The FDA enforced the recall because these drugs were not declared active ingredients on the packaging and labeling of the product. This absence of labeling and information to the consumer renders the entire supplement product unapproved by the FDA, because the agency cannot attest to its effectiveness or overall safety. Therefore, the product is now under recall.
In support of the recall, the FDA warned that it could be dangerous to consumers to ingest a product with undeclared PDE-5 inhibitors. When combined with some prescription drugs, these supplements could be deadly. Experts say that the active ingredients in these drugs could have an unintended interaction with nitrates in other prescription drugs, resulting in a sharp reduction in blood pressure to extremely low, life-threatening levels.

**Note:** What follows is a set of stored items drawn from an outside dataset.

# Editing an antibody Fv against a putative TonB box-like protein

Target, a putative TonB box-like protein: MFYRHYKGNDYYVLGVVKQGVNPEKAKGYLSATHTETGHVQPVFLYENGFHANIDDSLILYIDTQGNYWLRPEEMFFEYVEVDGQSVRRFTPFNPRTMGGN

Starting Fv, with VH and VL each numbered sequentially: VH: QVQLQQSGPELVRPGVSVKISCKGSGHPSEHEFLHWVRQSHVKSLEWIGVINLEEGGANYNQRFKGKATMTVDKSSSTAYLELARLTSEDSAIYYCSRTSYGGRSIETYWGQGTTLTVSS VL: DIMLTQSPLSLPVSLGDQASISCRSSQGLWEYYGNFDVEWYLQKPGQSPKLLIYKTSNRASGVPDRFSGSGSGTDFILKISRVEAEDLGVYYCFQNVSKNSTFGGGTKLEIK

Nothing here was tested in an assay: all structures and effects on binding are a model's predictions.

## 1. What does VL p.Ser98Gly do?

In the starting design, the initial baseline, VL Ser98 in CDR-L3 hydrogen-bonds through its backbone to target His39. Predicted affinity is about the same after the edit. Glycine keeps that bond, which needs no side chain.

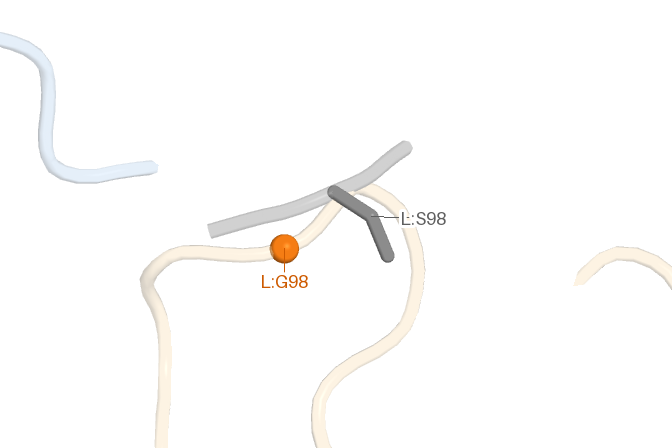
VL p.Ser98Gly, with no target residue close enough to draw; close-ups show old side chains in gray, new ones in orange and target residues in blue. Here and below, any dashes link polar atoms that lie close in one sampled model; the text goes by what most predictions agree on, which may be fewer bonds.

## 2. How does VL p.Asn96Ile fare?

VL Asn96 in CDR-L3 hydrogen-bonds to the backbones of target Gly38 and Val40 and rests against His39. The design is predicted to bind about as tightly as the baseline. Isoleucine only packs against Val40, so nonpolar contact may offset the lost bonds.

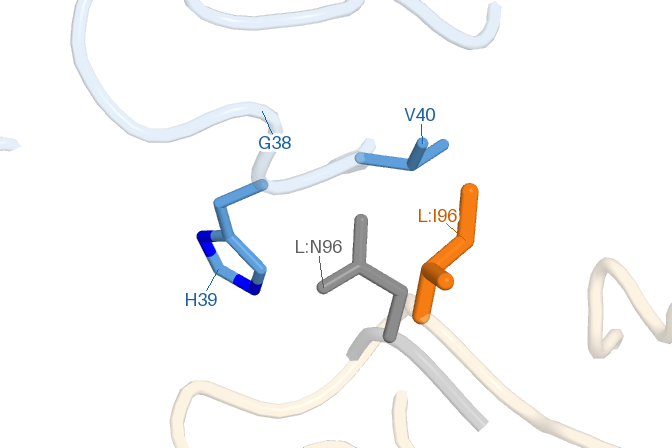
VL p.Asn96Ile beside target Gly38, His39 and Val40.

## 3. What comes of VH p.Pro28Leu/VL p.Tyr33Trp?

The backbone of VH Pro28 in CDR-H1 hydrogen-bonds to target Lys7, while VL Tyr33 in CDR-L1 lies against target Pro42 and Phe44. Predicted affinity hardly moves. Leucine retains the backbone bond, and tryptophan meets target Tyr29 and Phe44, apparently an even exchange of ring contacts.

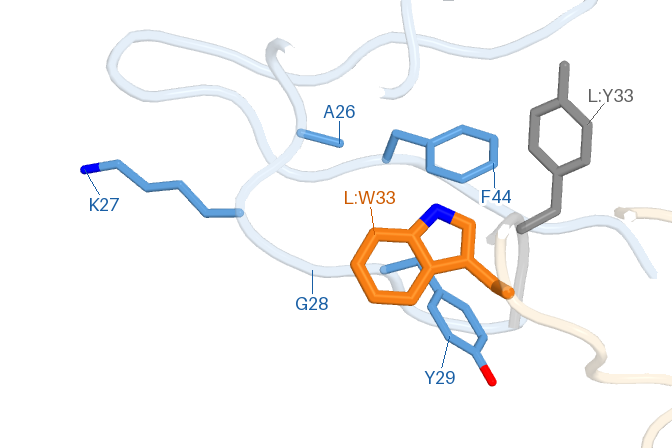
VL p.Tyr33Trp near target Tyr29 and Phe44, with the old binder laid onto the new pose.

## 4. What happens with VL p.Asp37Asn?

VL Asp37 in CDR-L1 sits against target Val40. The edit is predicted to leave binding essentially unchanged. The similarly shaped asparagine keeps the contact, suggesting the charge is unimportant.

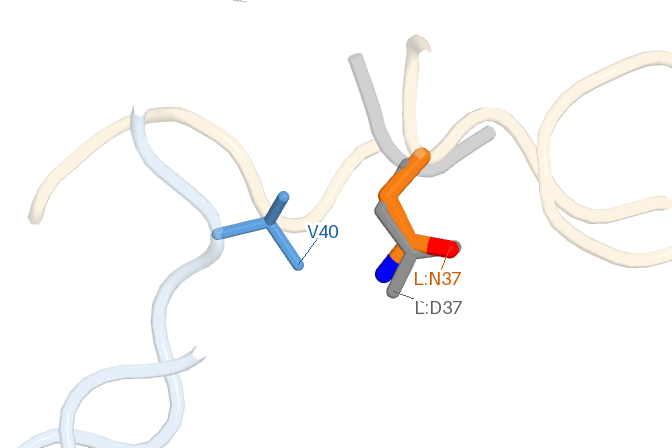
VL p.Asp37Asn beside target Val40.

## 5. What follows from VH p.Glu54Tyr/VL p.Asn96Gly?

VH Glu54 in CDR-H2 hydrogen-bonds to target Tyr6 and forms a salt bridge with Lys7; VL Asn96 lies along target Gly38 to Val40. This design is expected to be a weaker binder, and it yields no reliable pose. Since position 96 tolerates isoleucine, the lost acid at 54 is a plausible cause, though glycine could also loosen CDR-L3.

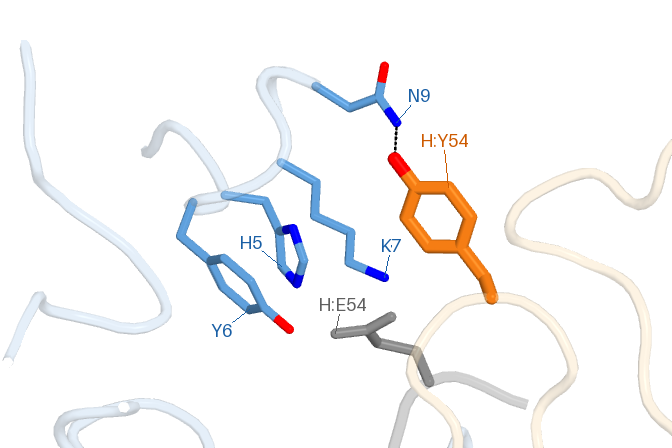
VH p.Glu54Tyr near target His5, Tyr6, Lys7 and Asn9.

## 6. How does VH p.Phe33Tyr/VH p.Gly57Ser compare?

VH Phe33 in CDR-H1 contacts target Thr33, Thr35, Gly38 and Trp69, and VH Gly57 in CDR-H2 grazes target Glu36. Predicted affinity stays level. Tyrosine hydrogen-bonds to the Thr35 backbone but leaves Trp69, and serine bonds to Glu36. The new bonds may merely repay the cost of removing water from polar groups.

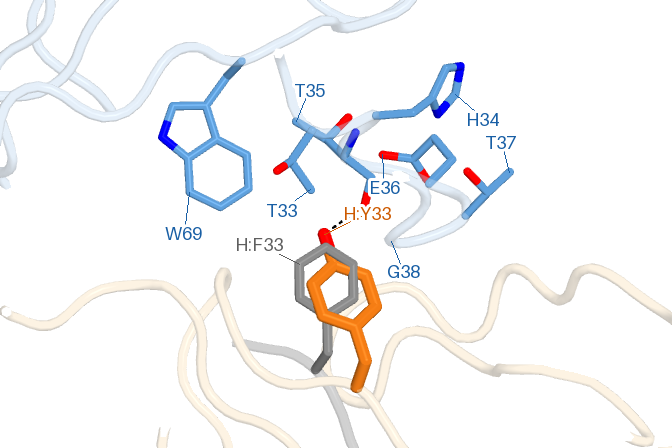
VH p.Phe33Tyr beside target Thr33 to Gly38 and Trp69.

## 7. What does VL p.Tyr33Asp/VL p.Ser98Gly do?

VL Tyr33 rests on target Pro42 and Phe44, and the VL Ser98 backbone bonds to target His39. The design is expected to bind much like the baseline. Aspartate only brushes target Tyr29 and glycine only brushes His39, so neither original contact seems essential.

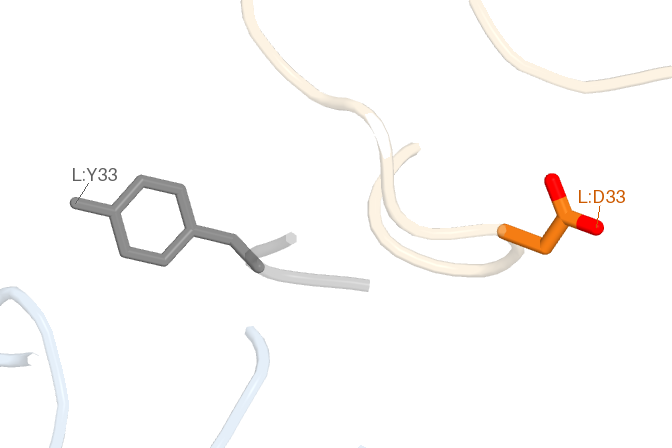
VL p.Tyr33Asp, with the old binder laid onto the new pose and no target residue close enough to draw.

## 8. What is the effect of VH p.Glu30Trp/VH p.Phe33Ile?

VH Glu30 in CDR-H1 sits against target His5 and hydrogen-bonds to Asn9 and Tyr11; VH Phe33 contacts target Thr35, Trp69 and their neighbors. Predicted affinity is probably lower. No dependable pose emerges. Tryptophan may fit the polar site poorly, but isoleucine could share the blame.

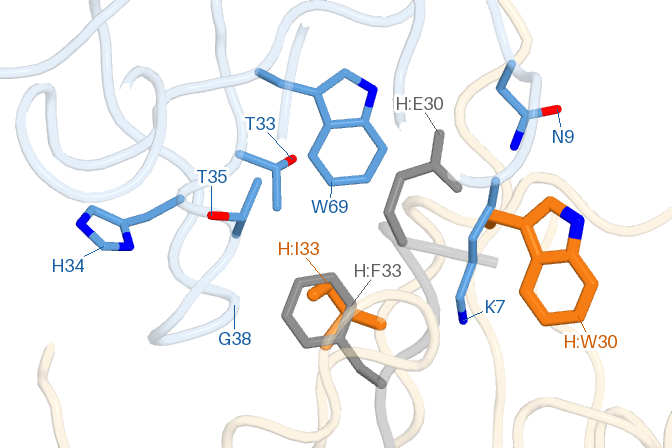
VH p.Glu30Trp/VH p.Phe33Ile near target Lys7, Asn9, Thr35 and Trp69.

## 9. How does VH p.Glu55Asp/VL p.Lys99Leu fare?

Consumers particularly at risk are those men with high blood pressure, high cholesterol, diabetes or heart disease. Consumers with these issues often already take prescription drugs with nitrates—and therefore at risk for the deadly combination of chemicals.

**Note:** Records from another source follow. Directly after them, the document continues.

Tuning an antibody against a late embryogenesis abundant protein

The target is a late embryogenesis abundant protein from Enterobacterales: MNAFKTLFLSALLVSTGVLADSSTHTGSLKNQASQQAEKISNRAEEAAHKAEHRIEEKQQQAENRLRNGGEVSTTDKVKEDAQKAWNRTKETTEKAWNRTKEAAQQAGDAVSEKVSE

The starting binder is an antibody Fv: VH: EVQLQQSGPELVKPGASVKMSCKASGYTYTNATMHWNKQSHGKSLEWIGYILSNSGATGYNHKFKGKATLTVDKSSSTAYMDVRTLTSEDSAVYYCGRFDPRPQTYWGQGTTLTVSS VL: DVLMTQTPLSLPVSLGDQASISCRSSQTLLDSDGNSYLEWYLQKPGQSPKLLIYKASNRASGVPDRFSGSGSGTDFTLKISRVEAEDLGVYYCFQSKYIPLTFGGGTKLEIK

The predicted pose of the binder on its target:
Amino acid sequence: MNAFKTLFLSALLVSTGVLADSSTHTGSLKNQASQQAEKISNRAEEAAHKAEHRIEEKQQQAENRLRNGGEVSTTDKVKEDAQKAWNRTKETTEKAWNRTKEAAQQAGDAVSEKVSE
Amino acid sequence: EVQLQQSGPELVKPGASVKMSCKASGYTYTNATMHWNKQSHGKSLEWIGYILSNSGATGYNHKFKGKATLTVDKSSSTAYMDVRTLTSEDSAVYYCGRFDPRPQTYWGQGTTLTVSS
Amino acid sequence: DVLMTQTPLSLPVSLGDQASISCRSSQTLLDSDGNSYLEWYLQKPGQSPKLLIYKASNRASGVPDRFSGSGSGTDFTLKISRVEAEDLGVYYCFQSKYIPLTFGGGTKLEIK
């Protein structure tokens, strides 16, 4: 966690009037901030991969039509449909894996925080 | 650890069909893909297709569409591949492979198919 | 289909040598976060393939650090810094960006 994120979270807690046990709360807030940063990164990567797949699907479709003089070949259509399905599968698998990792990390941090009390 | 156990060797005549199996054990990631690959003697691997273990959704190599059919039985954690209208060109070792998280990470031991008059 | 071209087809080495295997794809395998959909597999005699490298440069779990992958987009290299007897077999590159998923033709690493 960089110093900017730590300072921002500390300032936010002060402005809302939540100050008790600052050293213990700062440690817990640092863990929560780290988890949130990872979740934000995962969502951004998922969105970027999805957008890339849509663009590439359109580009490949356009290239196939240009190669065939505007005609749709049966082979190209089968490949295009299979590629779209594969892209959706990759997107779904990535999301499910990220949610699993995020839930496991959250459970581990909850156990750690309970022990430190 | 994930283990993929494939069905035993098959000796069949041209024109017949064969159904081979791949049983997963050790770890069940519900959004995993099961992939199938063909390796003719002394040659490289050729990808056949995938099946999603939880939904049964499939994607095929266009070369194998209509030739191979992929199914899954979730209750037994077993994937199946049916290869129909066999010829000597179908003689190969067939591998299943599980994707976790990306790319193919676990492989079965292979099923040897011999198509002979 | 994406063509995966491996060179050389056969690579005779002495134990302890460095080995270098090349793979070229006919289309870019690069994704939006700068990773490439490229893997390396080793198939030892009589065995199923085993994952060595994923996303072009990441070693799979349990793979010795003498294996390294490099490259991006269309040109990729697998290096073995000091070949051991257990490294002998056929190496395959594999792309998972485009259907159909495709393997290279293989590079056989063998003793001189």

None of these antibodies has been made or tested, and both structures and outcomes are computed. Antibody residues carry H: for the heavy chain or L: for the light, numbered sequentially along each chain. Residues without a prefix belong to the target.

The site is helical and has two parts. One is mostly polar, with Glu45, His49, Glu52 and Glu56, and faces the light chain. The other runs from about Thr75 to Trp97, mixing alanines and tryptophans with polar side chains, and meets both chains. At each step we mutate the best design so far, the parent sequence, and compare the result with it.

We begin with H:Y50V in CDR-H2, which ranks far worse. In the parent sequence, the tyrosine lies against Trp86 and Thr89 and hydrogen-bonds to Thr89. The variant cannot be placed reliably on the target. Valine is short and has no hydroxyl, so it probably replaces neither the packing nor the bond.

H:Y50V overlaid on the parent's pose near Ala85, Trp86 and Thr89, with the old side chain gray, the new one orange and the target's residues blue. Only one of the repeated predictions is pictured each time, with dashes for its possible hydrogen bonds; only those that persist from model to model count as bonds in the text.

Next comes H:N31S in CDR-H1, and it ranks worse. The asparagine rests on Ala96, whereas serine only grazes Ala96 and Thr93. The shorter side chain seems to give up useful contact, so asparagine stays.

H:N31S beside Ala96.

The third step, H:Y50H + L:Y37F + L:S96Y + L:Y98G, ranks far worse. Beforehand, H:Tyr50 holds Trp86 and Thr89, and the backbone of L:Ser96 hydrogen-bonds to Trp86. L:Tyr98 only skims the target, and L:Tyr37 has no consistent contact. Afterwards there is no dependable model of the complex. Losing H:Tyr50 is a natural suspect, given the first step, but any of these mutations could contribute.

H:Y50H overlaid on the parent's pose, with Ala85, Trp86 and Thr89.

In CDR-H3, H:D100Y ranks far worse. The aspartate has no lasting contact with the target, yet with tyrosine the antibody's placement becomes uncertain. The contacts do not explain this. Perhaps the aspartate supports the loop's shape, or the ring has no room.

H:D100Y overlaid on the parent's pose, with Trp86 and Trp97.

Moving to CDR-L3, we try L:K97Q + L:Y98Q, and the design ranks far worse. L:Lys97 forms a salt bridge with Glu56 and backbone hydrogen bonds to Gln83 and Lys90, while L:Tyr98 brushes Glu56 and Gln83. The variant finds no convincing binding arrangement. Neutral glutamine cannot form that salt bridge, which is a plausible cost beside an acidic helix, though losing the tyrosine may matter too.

The FDA’s recall notes that these BlueFusion capsules were sold over the counter in single packages of one dose. The product is promoted as a “safe” and “effective” way for men to enhance their sexual performance and erectile function, without having to take expensive prescription drugs. The
packaging instructs consumers to take one pill every three days, and even claims that in addition to the sexual benefits the product can boost energy and overall performance.
But all of those promises mean nothing if the product could be deadly. Therefore, the FDA has pushed this recall of all BlueFusion products until the product’s labeling of ingredients is corrected to comply with FDA regulations.
In the meantime, the agency is urging consumers to call their doctor if they have experienced any problems, particularly related to blood pressure, while taking the BlueFusion product. Likewise, Ata International Inc. is notifying known consumers about the issue, and the manufacturer is accepting returns of all products. Both the FDA and the company are urging distributors and sellers of the BlueFusion supplement to cease its distribution and return all product to the manufacturer.
If you are taking BlueFusion and have experienced any adverse issues or health problems, the FDA asks you to report to the their MedWatch program.